» **EXERCISE AIM**
Output, word for word, the lines of this listing that fall between the line with "Is the Ile12Tyr, Leu53Tyr" and the line with "Leu53Tyr, with the", counting both of those lines, and no others.

» **TASK DATA**
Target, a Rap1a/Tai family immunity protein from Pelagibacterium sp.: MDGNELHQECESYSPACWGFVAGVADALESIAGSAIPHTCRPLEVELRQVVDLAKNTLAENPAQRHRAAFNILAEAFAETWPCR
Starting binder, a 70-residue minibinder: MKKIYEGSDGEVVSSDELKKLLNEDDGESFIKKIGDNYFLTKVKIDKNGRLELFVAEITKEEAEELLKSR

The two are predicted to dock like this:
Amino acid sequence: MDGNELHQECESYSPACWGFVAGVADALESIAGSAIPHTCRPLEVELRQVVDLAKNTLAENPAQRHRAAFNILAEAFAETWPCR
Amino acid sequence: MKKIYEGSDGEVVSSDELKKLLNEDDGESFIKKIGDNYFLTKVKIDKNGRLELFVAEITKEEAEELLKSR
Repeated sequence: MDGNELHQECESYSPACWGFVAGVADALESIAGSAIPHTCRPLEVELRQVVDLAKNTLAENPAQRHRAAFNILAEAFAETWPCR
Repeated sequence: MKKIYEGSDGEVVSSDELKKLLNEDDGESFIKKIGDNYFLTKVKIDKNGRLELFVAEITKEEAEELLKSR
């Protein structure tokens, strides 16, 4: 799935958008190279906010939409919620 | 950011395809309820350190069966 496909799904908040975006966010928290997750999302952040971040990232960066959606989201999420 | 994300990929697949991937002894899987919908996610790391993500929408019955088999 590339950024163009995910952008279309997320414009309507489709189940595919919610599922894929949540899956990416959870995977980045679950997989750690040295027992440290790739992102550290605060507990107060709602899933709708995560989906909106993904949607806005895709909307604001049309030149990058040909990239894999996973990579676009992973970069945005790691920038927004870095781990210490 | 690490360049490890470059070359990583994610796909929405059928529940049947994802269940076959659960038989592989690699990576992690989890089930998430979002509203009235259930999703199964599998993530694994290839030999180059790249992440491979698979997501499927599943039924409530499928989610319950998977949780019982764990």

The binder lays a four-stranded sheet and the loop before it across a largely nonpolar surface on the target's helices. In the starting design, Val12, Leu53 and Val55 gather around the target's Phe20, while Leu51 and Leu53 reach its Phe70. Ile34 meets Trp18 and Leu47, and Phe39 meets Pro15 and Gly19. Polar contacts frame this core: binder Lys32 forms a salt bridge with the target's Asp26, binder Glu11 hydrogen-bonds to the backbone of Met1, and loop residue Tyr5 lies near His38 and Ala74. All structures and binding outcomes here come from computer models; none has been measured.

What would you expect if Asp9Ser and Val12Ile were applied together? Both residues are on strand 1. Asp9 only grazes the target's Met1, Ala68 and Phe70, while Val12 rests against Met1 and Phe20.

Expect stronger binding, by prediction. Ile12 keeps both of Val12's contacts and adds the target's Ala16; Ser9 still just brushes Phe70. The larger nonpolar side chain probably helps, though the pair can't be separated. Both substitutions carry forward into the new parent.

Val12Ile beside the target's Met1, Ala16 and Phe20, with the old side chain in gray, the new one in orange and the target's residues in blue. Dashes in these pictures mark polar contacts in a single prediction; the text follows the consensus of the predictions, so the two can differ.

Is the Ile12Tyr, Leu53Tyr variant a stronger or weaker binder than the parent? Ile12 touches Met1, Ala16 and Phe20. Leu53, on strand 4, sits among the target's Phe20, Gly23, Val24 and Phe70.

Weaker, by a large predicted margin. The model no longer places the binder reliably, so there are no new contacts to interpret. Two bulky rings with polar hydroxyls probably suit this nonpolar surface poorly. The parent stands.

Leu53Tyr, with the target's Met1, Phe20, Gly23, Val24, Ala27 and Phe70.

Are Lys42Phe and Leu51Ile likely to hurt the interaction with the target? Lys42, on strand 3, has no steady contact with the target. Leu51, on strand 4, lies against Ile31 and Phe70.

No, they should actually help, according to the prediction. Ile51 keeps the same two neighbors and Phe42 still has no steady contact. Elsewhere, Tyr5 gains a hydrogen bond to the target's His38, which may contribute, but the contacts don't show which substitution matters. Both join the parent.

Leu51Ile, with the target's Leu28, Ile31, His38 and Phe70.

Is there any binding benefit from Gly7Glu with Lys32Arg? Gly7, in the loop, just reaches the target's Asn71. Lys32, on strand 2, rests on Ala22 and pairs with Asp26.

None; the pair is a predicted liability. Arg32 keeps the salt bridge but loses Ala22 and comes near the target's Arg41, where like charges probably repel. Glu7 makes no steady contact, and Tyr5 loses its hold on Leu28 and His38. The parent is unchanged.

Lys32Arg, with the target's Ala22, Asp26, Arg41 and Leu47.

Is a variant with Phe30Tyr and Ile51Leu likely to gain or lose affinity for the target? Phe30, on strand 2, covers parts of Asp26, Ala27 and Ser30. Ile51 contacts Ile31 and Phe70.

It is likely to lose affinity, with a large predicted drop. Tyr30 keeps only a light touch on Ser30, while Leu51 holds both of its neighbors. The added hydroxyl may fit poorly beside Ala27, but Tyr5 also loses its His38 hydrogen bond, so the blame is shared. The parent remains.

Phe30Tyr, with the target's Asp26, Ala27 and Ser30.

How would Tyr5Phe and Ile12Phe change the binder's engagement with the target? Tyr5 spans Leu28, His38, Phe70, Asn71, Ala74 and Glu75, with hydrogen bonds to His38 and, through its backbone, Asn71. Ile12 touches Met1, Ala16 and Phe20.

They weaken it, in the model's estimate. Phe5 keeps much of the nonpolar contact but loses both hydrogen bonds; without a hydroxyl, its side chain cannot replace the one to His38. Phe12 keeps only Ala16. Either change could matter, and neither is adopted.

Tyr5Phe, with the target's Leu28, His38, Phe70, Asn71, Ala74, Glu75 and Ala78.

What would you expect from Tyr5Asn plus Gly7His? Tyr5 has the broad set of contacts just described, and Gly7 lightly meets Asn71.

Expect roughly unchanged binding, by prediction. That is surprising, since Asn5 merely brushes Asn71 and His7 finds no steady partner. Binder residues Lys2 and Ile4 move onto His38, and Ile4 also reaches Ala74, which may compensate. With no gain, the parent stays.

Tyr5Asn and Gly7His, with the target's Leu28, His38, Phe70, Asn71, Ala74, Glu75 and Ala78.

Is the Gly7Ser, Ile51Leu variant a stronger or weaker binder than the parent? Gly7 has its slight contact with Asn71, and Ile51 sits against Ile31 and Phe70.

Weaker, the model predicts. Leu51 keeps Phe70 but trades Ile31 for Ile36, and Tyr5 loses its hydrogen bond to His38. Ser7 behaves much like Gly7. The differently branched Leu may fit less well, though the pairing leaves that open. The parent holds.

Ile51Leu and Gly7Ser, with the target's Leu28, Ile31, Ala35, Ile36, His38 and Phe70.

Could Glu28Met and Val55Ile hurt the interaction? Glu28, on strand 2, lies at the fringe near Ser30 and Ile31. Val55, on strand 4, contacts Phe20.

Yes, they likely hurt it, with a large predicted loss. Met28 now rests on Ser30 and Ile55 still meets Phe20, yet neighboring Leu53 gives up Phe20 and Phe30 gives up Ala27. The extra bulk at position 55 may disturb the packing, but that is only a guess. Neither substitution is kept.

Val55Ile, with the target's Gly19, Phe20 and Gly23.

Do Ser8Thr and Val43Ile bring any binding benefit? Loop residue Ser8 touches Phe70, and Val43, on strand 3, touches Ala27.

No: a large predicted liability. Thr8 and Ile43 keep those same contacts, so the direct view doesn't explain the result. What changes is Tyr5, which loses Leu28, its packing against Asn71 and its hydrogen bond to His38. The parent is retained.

» **RESPONSE TO THE TASK**
Is the Ile12Tyr, Leu53Tyr variant a stronger or weaker binder than the parent? Ile12 touches Met1, Ala16 and Phe20. Leu53, on strand 4, sits among the target's Phe20, Gly23, Val24 and Phe70.

Weaker, by a large predicted margin. The model no longer places the binder reliably, so there are no new contacts to interpret. Two bulky rings with polar hydroxyls probably suit this nonpolar surface poorly. The parent stands.

Leu53Tyr, with the target's Met1, Phe20, Gly23, Val24, Ala27 and Phe70.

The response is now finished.